SMITH BRAIN TRUST -- Smith School Professor Cliff Rossi on Thursday outlined measures to a congressional subcommittee to make the Federal Housing Administration a better risk manager to rehabilitate its “extremely weak” Mutual Mortgage Insurance Fund. Rossi, who’s held senior risk management positions at Fannie Mae and Freddie Mac, testified about FHA oversight before the U.S. House Committee on Financial Services. Spurring reform talk is an MMIF that, Rossi said, is “maligning the FHA.” He cited its $1.7 billion appropriation in 2013 “after the fund was determined to not have sufficient reserves to pay all expected losses.”
“FHA reform must be undertaken to reduce the role of the federal government in the mortgage market, increase the role of private sector capital and prevent future taxpayer bailouts,” Rossi said. He suggested five solutions.
1. Clarify and align mission and requirements with other market participants. The agency needs to get back to its historical roots of focusing on low- and moderate-income borrowers that comprise 10-15-percent of the market. The FHA should phase out area-based loan limits and adopt an area median income target to determine program eligibility. For example, the Federal Home Loan Banks’ Affordable Housing Program provides subsidies to borrowers with median incomes at or below 80 percent of area median income. The agency also should raise the bar on collateral, credit, and capacity criteria to repay the mortgage to help ensure more borrowers stay in their homes.

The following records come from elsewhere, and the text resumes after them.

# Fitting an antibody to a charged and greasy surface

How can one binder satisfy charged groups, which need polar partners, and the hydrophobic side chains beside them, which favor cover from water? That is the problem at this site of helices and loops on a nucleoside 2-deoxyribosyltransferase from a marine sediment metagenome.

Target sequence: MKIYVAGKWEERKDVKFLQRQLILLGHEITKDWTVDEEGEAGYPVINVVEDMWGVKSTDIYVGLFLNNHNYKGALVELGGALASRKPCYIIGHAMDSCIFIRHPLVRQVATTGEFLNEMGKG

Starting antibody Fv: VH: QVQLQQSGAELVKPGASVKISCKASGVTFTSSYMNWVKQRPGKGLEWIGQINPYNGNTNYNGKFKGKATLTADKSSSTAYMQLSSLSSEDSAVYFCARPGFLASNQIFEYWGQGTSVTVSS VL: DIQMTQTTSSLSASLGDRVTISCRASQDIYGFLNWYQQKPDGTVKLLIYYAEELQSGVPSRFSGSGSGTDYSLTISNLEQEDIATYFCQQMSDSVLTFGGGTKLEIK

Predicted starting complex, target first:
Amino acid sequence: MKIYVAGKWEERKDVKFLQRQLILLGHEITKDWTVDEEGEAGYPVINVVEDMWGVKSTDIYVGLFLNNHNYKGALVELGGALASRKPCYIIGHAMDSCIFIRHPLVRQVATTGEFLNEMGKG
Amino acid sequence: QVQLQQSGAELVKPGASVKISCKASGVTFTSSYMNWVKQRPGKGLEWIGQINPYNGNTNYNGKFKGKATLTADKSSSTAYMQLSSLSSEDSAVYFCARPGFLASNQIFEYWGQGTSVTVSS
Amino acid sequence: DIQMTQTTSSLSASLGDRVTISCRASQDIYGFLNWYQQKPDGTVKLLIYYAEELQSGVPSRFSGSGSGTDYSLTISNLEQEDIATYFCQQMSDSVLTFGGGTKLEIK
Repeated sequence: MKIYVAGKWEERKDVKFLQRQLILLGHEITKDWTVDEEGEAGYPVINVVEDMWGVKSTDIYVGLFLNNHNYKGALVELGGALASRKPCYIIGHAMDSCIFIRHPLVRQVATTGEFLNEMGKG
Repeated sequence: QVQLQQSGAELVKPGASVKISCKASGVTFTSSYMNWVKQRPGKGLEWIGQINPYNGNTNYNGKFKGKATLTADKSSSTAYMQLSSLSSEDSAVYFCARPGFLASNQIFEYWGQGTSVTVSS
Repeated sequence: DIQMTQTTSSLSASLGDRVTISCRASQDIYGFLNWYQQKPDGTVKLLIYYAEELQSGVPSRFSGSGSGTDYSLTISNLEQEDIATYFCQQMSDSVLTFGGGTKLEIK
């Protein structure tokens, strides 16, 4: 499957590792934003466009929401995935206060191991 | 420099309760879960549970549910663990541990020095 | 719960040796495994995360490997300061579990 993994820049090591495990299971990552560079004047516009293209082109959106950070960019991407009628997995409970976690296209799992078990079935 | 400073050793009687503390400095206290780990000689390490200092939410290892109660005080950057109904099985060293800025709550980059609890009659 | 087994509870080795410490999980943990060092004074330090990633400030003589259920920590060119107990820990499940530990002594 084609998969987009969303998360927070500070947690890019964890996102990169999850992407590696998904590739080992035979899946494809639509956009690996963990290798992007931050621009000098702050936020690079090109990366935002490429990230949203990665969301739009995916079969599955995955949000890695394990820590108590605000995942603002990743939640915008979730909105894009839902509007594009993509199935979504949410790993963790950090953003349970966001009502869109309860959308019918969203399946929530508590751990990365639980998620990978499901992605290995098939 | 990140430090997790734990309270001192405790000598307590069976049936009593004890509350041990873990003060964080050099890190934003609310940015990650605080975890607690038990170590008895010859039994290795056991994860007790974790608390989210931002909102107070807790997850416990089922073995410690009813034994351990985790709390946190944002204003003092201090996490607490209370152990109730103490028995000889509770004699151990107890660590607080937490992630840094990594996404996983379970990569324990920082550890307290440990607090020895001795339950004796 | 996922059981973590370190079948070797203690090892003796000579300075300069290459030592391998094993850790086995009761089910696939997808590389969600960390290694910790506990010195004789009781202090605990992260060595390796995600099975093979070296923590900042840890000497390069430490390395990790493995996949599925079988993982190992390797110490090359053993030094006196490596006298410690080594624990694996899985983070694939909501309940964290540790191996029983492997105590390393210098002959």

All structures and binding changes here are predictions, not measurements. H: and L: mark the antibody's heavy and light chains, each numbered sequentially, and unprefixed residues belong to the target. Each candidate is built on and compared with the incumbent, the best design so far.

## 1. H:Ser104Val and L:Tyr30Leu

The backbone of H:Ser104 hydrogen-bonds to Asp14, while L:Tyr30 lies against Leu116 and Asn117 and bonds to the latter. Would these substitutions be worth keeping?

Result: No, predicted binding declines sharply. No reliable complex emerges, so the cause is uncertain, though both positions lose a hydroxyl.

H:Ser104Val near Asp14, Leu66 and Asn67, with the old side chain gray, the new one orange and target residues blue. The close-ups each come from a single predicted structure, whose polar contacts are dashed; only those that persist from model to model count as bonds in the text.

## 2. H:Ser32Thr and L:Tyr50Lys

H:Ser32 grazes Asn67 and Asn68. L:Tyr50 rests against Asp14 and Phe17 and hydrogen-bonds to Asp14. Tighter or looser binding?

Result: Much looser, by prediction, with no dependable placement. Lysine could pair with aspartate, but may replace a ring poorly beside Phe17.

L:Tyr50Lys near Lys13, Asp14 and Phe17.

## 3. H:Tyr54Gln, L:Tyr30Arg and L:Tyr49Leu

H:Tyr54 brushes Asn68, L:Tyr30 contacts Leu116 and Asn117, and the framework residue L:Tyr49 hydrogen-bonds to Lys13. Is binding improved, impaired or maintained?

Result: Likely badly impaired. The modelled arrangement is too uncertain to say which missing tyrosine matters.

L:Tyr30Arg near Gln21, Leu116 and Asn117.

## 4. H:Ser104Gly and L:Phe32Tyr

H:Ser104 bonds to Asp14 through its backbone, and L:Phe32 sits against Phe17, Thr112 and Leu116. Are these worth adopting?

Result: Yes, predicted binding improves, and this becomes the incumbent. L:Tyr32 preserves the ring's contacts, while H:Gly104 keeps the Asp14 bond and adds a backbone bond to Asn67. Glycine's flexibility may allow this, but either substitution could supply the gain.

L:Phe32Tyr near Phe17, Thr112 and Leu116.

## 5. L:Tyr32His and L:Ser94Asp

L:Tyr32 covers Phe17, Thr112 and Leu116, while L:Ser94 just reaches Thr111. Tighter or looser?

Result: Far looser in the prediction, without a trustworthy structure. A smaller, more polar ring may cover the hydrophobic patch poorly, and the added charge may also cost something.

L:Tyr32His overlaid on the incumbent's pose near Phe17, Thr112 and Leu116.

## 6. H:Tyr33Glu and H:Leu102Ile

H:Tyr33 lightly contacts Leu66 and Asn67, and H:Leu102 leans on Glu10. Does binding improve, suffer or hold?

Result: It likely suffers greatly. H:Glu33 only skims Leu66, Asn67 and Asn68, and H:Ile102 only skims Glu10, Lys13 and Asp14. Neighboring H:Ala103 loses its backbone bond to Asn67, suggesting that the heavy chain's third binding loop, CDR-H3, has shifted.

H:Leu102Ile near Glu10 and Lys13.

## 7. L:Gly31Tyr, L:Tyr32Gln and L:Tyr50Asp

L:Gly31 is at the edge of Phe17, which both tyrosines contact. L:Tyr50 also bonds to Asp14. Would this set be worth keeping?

2. Allow FHA to engage in risk-sharing arrangements. With no mechanism to transfer credit risk, the agency winds up holding 100 percent of the credit risk. GSEs, like Fannie and Freddie, for example are allowed to share risk with private insurers. Such mortgage insurers provide first-loss coverage between 25-35 percent.
3. Reduce 100-percent coverage. Such a move would incentivize borrowers to avoid foreclosure. The reduction would further move investors to require servicers to exhaust all viable loss mitigation options to keep the borrower in their home before resorting to foreclosure, and even conduct more prudent underwriting when originating a loan.
4. Better-align with conventional mortgage “Ability to Repay” rules. The Dodd-Frank Wall Street Reform and Consumer Protection Act yielded “Ability to Repay” rules for conventional mortgages, including a 43-percent debt-to-income requirement. The FHA published a similar standard – except that it allows for lender-discretion for borrowers to exceed the ratio. Lenders exercise such discretion based on statistical models that were oftentimes overused before and during the subprime meltdown. FHA loans that exceed the 43 percent debt-to-income standards should be manually underwritten by the agency rather than by lenders.
5. Connect the analytics. The FHA and GSEs are using different numbers to calculate key metrics in their respective risk models. This leads them to different conclusions about how to price future risk and the fees associated with that insurance. The calculations should be the same in order to avoid incongruous pricing policies between the GSEs and FHA.